I found out quite a bit more about its movement 30 years ago from general curiosity. In 1976, that lovely hot dry summer, my car was rained on by a heavy convectional shower (near Pratt's Bottom, of all places. No rude comments please). Drying rapidly, it was covered by fine red blotches. On taking a few samples and testing them I found it was Saharan sand. (Red is the colour of the desert, more or less - oxidised iron, once again). Intrigued by this I actually spent some time with my nose in a book on weather and found out about air streams. It seems that we were being affected by 'cT air' (Tropical continental) from the Sahara. Why they reverse the name compared to the letters is lost on me I'm afraid. It seems that large blobs of air 'sit' over source areas such as the Sahara and take on the temperature and moisture conditions of the source area. After a while they start to stream out. In this case, over us. They take their characteristics with them and modify the weather we would normally get. In the case of 1976, we had that really long spell of hot dry weather. So that fine dust can travel all the way from northern Africa to Britain.

From my studies into the effects of volcanoes I knew a fair amount about the various cooling effects of dust from eruptions. Tambora in 1815 put so much of the stuff into the air that there was no summer and it was known as 'Eighteen Hundred and Frozen To Death'. Turner's paintings with their spectacular skies are about the only real evidence we have of the global spread of that dust since photography didn't exist.
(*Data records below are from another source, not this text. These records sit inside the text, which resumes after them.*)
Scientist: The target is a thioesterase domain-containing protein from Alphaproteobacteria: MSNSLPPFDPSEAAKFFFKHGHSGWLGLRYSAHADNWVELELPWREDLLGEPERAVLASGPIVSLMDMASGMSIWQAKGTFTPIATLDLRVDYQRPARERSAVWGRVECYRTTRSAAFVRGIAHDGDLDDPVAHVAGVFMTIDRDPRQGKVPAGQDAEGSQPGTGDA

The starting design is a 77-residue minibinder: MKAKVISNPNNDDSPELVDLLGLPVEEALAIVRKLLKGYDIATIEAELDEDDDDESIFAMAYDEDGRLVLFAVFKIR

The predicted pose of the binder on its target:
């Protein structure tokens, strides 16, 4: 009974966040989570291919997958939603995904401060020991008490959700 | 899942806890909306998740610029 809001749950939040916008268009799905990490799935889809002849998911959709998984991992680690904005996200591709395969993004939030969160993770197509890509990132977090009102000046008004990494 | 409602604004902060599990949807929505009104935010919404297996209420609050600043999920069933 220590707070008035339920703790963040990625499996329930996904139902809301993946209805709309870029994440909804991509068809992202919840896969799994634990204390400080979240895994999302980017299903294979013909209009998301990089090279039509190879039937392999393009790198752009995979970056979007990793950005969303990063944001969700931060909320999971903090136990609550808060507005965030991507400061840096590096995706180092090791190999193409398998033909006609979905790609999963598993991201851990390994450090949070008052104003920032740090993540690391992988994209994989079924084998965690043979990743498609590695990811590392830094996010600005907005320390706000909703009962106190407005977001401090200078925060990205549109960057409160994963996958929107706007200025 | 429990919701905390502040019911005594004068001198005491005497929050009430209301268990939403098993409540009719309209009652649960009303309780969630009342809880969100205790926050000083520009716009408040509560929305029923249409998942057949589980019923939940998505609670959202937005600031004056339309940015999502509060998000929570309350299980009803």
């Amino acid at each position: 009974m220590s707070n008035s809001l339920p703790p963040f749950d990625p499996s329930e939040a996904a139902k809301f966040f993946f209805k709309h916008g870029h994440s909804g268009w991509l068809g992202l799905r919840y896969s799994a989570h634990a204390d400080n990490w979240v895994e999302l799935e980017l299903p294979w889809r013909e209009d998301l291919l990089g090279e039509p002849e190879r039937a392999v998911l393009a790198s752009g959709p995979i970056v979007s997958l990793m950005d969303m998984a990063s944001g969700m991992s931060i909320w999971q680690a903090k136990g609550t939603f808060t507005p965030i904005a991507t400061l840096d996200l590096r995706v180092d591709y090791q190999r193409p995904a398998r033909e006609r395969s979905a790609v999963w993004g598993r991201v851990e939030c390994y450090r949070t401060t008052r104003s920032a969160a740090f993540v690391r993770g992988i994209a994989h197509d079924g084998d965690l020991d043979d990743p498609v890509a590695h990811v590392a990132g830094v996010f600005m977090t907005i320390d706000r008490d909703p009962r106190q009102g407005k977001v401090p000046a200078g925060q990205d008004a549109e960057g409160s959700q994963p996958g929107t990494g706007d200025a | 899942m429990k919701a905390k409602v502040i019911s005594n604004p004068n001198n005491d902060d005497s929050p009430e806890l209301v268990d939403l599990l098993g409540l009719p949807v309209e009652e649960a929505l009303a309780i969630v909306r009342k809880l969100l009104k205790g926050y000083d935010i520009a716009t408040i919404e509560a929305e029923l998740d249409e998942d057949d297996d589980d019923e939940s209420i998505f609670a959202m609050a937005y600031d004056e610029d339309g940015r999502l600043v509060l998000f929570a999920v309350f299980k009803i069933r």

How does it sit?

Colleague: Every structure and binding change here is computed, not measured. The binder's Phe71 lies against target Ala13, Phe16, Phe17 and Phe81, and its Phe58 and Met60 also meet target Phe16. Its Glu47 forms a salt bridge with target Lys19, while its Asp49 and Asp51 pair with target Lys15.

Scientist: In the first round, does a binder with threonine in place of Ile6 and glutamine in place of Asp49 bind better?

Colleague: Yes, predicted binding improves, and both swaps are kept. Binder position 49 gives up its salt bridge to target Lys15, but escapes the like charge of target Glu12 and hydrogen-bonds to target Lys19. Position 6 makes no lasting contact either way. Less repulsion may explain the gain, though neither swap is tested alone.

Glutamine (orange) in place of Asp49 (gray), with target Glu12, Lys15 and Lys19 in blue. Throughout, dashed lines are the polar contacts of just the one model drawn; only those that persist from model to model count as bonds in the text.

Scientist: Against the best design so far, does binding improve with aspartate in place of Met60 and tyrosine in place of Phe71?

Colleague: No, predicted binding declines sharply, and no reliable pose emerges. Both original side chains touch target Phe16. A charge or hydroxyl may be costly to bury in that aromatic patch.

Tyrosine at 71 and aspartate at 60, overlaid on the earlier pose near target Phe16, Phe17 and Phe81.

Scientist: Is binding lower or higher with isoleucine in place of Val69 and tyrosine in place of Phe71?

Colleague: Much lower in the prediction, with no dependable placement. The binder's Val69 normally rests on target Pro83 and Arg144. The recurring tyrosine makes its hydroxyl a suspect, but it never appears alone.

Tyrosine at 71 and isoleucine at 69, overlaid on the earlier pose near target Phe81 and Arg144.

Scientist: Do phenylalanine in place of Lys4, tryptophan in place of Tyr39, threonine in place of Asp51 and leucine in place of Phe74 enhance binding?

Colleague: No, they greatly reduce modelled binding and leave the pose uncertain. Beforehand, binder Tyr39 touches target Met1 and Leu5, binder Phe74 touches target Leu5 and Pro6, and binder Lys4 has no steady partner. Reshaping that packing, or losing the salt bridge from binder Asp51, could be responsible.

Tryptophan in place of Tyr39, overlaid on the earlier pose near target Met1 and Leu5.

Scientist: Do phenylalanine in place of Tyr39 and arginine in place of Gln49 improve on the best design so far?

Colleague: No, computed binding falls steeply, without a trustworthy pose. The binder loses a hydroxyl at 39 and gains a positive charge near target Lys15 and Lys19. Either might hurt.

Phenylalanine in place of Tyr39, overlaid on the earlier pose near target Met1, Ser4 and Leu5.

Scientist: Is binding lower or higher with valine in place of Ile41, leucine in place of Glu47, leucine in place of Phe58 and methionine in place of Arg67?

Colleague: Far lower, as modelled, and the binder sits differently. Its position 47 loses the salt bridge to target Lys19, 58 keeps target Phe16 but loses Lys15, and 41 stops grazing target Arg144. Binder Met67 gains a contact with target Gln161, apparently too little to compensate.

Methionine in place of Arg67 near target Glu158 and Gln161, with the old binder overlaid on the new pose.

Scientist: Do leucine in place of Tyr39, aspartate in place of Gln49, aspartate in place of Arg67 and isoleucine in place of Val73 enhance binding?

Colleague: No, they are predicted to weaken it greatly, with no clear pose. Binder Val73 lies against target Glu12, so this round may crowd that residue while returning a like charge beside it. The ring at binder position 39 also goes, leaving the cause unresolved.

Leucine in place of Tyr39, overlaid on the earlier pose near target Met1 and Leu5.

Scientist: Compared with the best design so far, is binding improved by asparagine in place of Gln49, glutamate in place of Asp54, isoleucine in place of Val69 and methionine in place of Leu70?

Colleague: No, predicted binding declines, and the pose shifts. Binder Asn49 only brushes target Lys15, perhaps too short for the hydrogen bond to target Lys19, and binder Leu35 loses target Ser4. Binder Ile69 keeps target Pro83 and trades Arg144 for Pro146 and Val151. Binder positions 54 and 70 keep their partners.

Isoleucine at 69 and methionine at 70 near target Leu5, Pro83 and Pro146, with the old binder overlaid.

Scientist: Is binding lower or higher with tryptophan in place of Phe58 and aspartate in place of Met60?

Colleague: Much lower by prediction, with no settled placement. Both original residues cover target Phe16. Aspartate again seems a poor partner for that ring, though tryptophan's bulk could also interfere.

Krakatoa in 1883 wasn't quite as devastating but it still caused significant cooling and incredible sunsets. Did you know that the background in 'The Scream' by Munch is that of a sunset affected by volcanic dust, not long after Krakatoa blew its cone away ? I was surprised to find that out. It's one of those stupid little factoids I'm liable to use from time to time. For what it's worth, my favourite factoid of the moment is that Pietro Mascagnia was so proud of his Intermezzo in "Cavaliere Rusticana" that he used to rush up to people whenever he heard it being played and tell them he wrote it. Mind you, I'd be proud to have written anything even half as good at that: it's really stood the test of time. It must be on the radio several times a week.

Dust in the air is also a contributor to the variation in sun's energy reaching the surface of the Earth. At the Equator the sun's rays are close to vertical all the time. They reach the surface and are concentrated into a small area, giving strong heating. At higher latitudes the sun's rays are quite oblique so they have to pass through a lot of atmosphere. On the way through the insolation is reduced significantly by the dust. That plus the diffusion of the sun's rays over larger areas make higher latitudes quite a lot cooler.

Anyway, once I'd thought it through, I wasn't so surprised. On reading up various articles while I've been unwell, I've found that there is an amazingly strong correlation between hurricanes in the Atlantic and the absence of sand blown from the Sahara. When there is no dust there are hurricanes and vice versa. It looks as though these sand storms can blow up in as little as five days and they smother hurricanes by depriving them of the heat and moisture they need to grow. Some years it seems to happen, others not.

Now there's something constructive to build into the analysis and forecasting of hurricanes.